Composite EntityViews
To understand a Composite EntityView, consider a page in the user interface (for example, the page where the business user views an order).
The Order page is further broken up into sections (details, shipments, payments, entitlements, and so on). The Composite EntityView represents how that page is organized and what actions are available so that the user interface can simply render the view to form a usable, extensible page without having any custom logic.
A Composite EntityView includes a master view and child views.
The master view represents the overall page itself. It normally does not contain properties, but could. The master view contains a list of child views that each represent a section of the user interface. It also contains a list of actions that can be executed against the entity. An example of a child view is the Details section of a page. For example, on an Order page, the child view is the section that presents the order confirmation identifier, the date, and so on.
The view represents what should be displayed in the section, so it can be extended by plugins to display additional information.
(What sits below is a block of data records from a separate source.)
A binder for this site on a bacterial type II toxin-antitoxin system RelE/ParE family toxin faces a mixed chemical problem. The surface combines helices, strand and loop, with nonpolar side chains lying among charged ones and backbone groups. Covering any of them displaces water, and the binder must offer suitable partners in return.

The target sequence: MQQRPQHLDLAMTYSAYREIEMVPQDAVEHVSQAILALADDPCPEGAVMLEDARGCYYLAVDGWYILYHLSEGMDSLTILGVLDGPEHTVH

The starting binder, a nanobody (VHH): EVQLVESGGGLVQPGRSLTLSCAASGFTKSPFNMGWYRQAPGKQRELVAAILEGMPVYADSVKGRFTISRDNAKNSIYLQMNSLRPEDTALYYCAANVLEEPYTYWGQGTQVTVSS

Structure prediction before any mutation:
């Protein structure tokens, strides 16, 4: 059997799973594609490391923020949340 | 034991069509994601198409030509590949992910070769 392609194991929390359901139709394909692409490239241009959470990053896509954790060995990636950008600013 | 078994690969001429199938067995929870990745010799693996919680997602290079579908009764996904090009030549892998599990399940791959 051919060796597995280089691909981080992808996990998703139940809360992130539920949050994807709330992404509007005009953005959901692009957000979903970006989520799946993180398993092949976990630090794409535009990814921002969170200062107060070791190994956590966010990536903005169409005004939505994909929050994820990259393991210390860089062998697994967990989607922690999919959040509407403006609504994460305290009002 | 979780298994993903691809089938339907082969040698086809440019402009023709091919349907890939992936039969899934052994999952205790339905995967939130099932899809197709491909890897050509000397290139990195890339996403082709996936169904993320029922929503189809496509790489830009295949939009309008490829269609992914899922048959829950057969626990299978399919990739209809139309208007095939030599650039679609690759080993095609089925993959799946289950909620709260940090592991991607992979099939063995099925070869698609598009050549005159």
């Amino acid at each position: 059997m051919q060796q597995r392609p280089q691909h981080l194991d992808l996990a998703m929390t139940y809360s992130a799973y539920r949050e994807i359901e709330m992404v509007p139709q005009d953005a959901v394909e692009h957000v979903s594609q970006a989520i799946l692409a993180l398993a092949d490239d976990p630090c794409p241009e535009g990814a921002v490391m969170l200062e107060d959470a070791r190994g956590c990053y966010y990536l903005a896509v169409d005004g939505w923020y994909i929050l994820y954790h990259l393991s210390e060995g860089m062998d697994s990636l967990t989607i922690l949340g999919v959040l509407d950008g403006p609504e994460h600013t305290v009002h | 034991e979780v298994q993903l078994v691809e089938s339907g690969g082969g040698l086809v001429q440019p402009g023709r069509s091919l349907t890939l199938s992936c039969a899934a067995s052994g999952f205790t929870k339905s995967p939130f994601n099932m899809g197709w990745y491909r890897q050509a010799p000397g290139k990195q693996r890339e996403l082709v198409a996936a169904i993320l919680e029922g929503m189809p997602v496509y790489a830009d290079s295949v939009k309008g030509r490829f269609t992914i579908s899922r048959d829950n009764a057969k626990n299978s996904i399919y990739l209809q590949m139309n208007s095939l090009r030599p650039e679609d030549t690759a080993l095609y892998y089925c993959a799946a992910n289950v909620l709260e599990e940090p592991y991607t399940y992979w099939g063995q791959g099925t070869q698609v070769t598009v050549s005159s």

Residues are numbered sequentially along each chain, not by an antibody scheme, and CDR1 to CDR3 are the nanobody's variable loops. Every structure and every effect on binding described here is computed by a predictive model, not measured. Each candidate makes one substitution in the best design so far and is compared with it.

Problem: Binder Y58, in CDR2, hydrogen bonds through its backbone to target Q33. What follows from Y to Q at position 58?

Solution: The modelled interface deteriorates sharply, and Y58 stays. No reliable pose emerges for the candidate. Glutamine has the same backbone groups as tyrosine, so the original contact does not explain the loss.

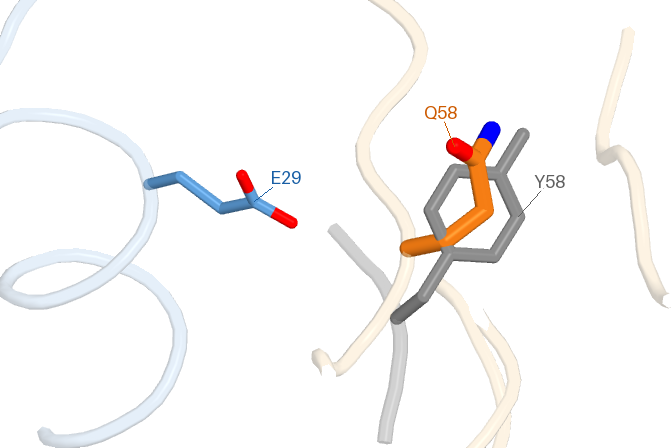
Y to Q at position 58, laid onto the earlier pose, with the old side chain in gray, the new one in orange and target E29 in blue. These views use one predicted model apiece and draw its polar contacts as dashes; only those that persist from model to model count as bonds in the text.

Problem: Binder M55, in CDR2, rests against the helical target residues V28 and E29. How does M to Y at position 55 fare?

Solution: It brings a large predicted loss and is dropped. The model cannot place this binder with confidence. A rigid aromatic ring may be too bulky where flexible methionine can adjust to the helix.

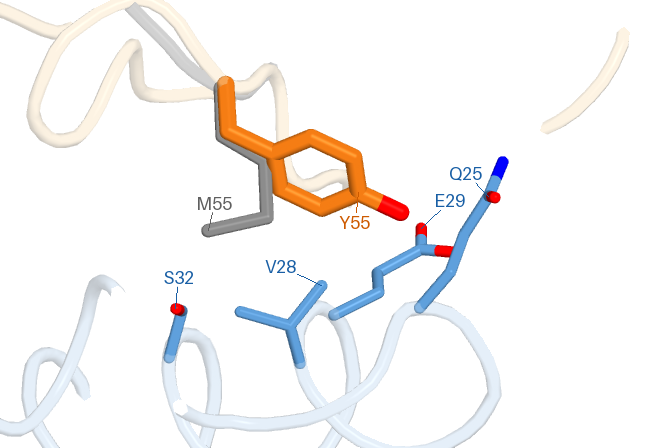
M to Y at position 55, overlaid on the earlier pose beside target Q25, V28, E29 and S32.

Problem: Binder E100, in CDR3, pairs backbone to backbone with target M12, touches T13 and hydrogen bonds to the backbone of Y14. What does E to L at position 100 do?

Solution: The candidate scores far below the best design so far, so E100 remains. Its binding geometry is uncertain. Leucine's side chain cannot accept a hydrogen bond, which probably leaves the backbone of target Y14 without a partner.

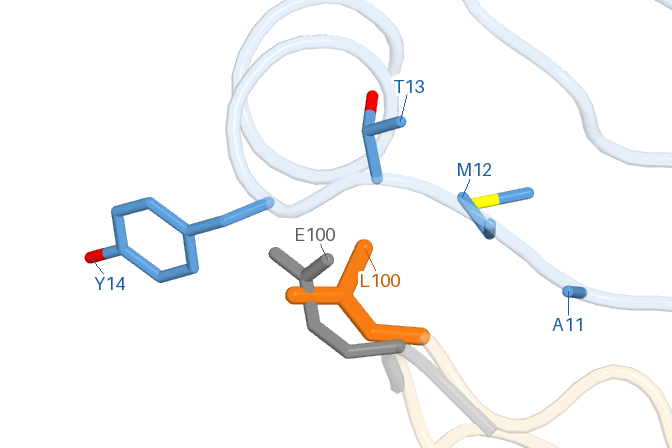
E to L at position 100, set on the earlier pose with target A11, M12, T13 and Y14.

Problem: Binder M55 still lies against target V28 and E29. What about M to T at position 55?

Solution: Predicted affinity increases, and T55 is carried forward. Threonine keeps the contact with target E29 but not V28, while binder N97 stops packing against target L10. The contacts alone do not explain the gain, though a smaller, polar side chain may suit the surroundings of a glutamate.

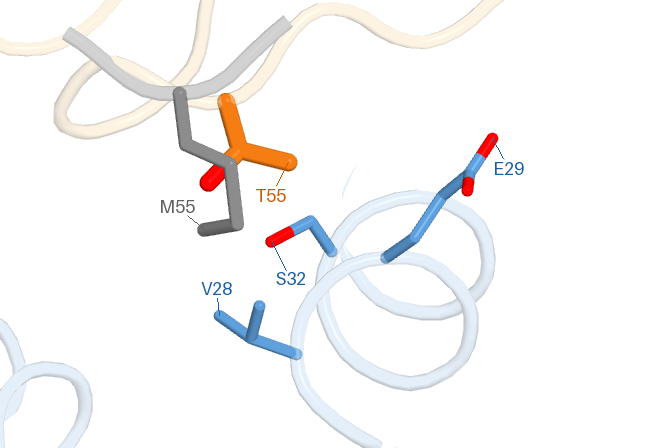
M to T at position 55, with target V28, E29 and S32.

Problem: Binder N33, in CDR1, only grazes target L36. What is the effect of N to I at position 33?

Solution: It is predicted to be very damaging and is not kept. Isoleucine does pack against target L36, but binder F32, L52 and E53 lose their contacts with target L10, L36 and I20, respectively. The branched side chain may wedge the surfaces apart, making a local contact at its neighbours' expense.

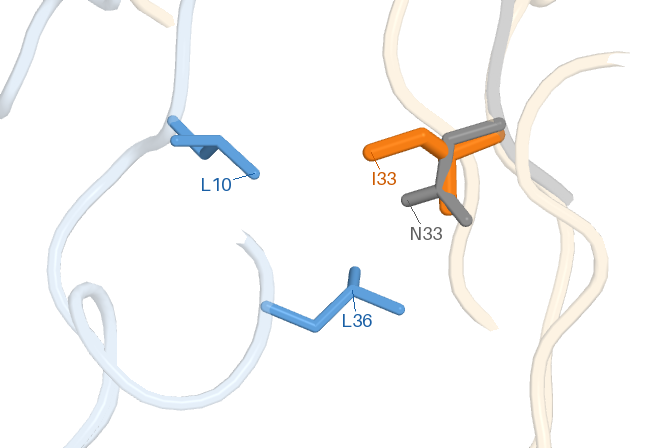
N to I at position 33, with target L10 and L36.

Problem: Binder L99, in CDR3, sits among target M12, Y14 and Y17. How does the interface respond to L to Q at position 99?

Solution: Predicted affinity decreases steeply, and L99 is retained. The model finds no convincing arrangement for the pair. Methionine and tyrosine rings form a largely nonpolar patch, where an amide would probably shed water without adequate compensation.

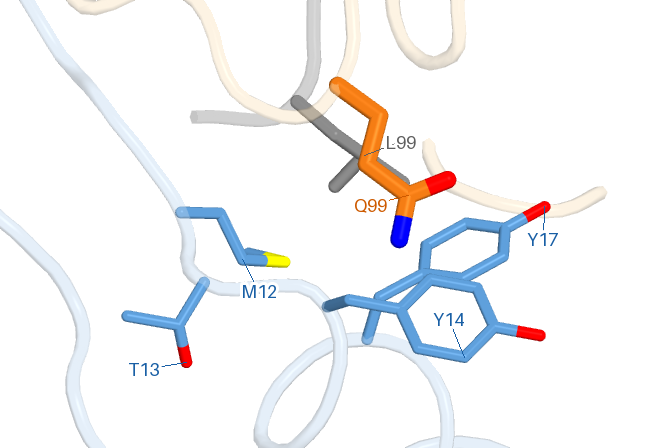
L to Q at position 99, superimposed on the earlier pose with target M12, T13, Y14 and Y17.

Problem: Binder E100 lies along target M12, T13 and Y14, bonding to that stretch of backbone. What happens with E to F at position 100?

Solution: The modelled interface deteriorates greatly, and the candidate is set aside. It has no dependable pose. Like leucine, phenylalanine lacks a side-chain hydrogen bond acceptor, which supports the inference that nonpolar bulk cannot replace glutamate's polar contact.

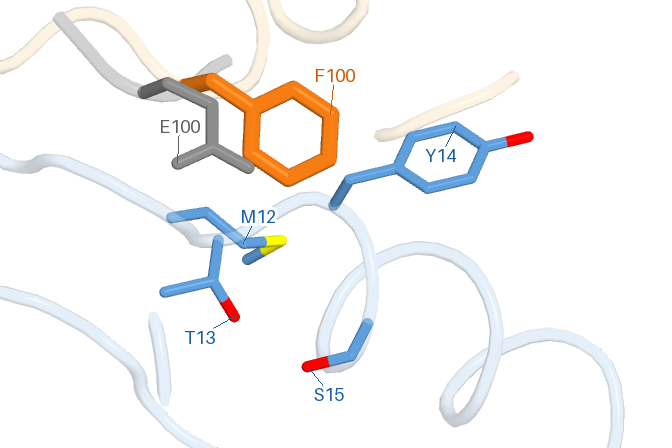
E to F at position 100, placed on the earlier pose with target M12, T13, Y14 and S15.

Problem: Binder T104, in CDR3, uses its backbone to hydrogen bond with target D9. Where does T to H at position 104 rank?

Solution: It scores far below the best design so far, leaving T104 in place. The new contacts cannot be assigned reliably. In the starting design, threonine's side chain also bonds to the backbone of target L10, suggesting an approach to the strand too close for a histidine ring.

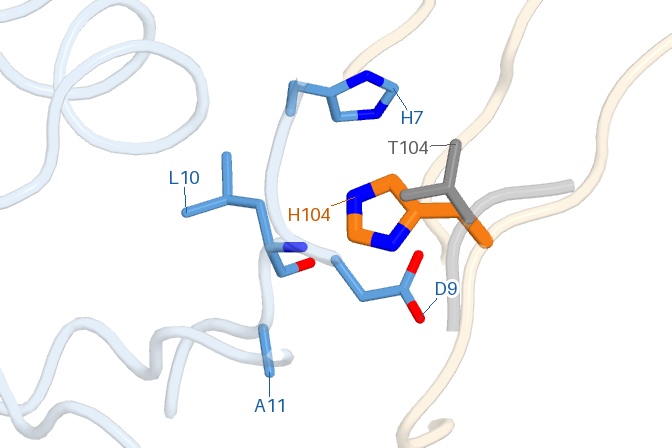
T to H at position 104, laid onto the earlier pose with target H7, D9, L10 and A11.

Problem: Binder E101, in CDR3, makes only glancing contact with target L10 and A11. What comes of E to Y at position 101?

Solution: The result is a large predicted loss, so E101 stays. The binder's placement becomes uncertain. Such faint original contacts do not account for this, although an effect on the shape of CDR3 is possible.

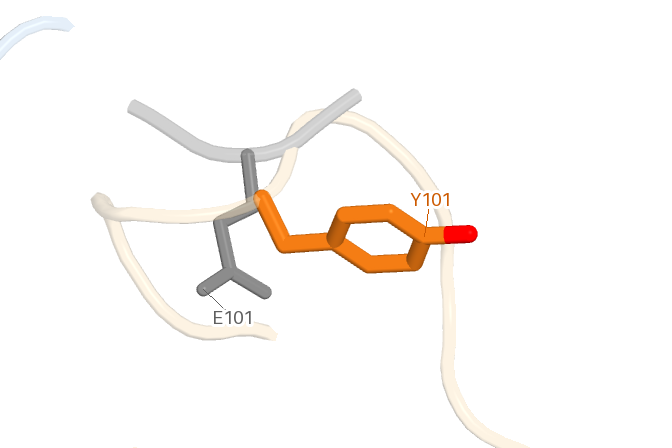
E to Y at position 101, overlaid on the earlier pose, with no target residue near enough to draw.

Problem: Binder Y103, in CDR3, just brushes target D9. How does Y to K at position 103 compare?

Properties can vary based on some aspect of the entity, such as the type of order. It is also possible to display some properties to some users and not to others; this is a form of security trimming.
If an Order does not need to have a section, the Composite EntityView for that page does not return that section. For example, a digital product order would not have a shipments child view returned.
The view also provides an extensibility point, so you can deploy a plugin that ties into the pipelines and returns additional child views, or augments existing views with new properties.
Using the master view allows the entire web page to be returned in one call, promoting efficiency. It is also possible to call an individual child view separately. This might be required, for example, when the user wants to refresh a single section without rebuilding the entire page.